Deshmukh yaptığı açıklamada şunları söyledi:
Uluslararası Af Örgütü, İstanbul Sözleşmesi’nin nihayet Birleşik Krallık’ta yürürlüğe girmesinden memnuniyet duymaktadır; Ancak hükümetin kadınları aile içi şiddetten korumak için yeterli adımları attığı konusunda kendimizi kandırmayalım. Hükümet, Sözleşme’nin 59. maddesine sessiz bir çekince koyarak, bu ülkede yaşayan en savunmasız kadınları, özellikle göçmen kadınları yüzüstü bırakmaya devam ediyor.
Göçmen kadınlara destek ve koruma sağlamak zorunda olmamak, hayatta kalanlar için iki aşamalı destek sistemini güçlendiriyor ve bazı kadınlar hala göçmen statüleri nedeniyle ayrımcılığa maruz kalıyor.

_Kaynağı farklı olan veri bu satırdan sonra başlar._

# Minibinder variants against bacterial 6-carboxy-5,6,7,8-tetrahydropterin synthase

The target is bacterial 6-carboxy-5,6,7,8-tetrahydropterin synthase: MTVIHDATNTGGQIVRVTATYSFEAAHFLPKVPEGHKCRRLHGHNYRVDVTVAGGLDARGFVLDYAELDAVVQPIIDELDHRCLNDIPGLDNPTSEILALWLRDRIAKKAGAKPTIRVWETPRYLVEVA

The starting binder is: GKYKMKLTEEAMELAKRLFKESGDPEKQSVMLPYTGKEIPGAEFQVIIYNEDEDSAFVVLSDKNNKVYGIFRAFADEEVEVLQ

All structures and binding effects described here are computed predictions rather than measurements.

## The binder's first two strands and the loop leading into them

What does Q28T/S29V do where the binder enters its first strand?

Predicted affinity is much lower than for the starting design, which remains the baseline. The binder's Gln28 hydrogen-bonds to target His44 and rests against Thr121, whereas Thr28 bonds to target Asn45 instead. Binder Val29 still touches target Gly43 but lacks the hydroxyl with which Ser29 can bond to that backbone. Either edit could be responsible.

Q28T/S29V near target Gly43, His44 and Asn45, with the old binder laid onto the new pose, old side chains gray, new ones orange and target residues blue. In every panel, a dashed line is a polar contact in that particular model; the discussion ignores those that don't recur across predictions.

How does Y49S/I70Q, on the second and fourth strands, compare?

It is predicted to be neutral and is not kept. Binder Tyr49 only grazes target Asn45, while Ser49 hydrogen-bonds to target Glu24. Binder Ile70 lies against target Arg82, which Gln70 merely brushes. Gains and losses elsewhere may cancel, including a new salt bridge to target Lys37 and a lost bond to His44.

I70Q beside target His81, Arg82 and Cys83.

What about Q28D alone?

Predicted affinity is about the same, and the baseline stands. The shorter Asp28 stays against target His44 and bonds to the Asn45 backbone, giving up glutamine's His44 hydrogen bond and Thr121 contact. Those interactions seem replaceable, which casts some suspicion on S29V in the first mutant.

Hükümet, bu maddeye yönelik çekinceyi acilen kaldırmalı ve ihtiyacı olan tüm kadınlara eşit koruma sağlamalıdır. Tüm kadınlar, nereden geldikleri önemli değil, şiddetten korunmayı hak ediyor.”
İngiliz hükümeti, İstanbul Sözleşmesi’nin 59. maddesine çekince koyarak İstanbul Sözleşmesi’nin temel ilkelerinden birine aykırı hareket etmektedir.

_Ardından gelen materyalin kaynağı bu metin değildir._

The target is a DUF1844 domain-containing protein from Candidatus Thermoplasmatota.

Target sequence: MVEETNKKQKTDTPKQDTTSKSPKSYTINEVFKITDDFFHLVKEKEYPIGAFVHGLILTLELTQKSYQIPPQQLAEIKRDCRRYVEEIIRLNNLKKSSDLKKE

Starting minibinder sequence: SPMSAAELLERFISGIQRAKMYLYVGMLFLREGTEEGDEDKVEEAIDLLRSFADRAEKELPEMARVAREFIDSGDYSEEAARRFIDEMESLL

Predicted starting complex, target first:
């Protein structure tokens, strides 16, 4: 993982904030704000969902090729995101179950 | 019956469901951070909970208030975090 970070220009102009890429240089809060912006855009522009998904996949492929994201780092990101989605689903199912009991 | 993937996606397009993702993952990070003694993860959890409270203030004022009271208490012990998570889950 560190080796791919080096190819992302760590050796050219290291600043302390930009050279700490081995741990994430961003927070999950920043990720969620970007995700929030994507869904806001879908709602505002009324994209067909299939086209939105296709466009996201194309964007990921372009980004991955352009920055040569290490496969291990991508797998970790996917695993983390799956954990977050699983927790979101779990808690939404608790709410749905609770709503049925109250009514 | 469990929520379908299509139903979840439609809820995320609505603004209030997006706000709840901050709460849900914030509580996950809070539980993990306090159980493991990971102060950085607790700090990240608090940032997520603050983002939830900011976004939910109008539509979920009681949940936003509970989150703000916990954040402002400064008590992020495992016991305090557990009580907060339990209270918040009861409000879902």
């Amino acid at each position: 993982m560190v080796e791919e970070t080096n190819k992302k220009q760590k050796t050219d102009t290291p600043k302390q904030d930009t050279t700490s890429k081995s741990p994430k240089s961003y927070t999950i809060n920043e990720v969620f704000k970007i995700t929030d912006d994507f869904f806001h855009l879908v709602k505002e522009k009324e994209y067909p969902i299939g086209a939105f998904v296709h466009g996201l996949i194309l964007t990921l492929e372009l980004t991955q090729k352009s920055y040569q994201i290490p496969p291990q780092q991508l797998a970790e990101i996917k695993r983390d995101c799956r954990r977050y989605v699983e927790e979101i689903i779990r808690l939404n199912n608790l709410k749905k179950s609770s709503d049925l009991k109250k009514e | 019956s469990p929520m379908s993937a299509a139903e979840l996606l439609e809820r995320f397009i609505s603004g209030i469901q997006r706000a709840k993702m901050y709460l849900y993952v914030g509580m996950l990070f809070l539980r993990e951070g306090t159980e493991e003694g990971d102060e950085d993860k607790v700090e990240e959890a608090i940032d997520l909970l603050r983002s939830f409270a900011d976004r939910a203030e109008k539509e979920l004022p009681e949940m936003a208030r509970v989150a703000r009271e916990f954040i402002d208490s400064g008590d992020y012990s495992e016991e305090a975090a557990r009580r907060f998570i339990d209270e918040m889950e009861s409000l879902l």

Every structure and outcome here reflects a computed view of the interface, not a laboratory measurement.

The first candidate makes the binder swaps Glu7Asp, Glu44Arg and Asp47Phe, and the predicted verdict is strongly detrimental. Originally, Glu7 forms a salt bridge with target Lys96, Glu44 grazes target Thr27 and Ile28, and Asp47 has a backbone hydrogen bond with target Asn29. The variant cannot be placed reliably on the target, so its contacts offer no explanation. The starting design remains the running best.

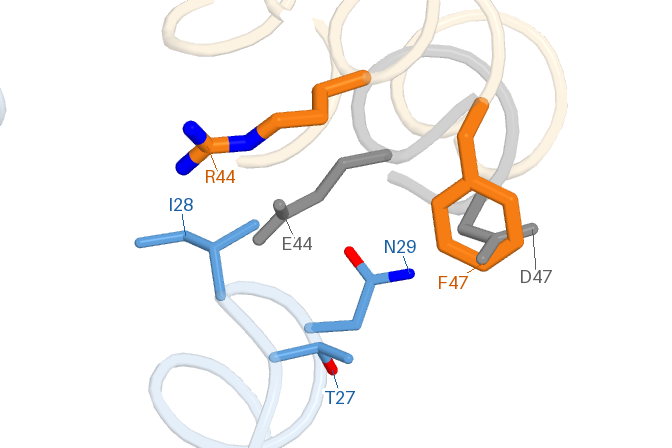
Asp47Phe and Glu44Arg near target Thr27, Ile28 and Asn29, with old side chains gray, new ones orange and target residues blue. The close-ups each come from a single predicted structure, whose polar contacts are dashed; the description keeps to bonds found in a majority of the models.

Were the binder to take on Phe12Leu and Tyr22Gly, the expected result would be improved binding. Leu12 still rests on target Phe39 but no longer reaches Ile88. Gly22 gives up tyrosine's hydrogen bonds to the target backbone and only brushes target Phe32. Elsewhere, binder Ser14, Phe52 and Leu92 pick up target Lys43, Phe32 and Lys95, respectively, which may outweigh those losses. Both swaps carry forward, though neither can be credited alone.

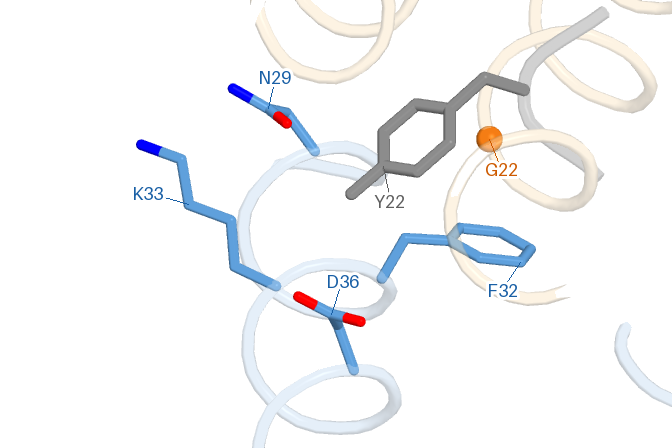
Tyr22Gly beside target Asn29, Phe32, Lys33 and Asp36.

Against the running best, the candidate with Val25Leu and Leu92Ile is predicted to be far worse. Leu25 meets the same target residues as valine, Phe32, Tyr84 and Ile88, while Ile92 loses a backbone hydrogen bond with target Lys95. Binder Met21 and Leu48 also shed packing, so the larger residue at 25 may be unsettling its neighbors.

İstanbul Sözleşmesi’nin 59. maddesi, eşine veya partnerine bağlı bir ülkede ikamet izni bulunan kadınlara, şiddet durumunda kocalarından veya partnerlerinden bağımsız olarak ikamet izni verilmesi gerektiğini belirtmektedir.
Söz konusu maddede “bağımsız ikamet izninin verilmesine ilişkin şartlar ve süresi yerel kanunla belirlenir” denilmektedir.
Hükümetin böyle bir adım atmak için yaz aylarında sona eren Göçmen Kadınlara Destek adlı pilot programdan veri gelmesini beklediği iddia edildi.
Eski İçişleri Bakanı Priti Patel bu yıl Birleşik Krallık’ın Sözleşmeyi 59. maddeye çekince koyarak onaylayacağını duyurduğunda, kadın ve göçmen hakları örgütleri karara yanıt verdi.
80’den fazla kuruluş imzaladıkları açık mektupta, kararın göçmen kadınların hayati desteğini reddedeceğini ve tacizci kocaları ve partnerleri teşvik edeceğini söyledi.
İnsan Hakları İzleme Örgütü, bu kararın aile içi şiddet mağduru göçmen kadınların oturma izinlerinin iptal edilmesi korkusuyla resmi kurumlara başvurmasını engelleyeceğini ve şiddetin düzenlenmesine yol açacağını da belirtti.
Bütün bunlar olurken İngiltere’nin İstanbul Anlaşması’ndan tam anlamıyla haberdar olmadığını görmek gerçekten üzücü. Birleşik Krallık’ı 59. Maddeyi uygulamaya çağırıyoruz.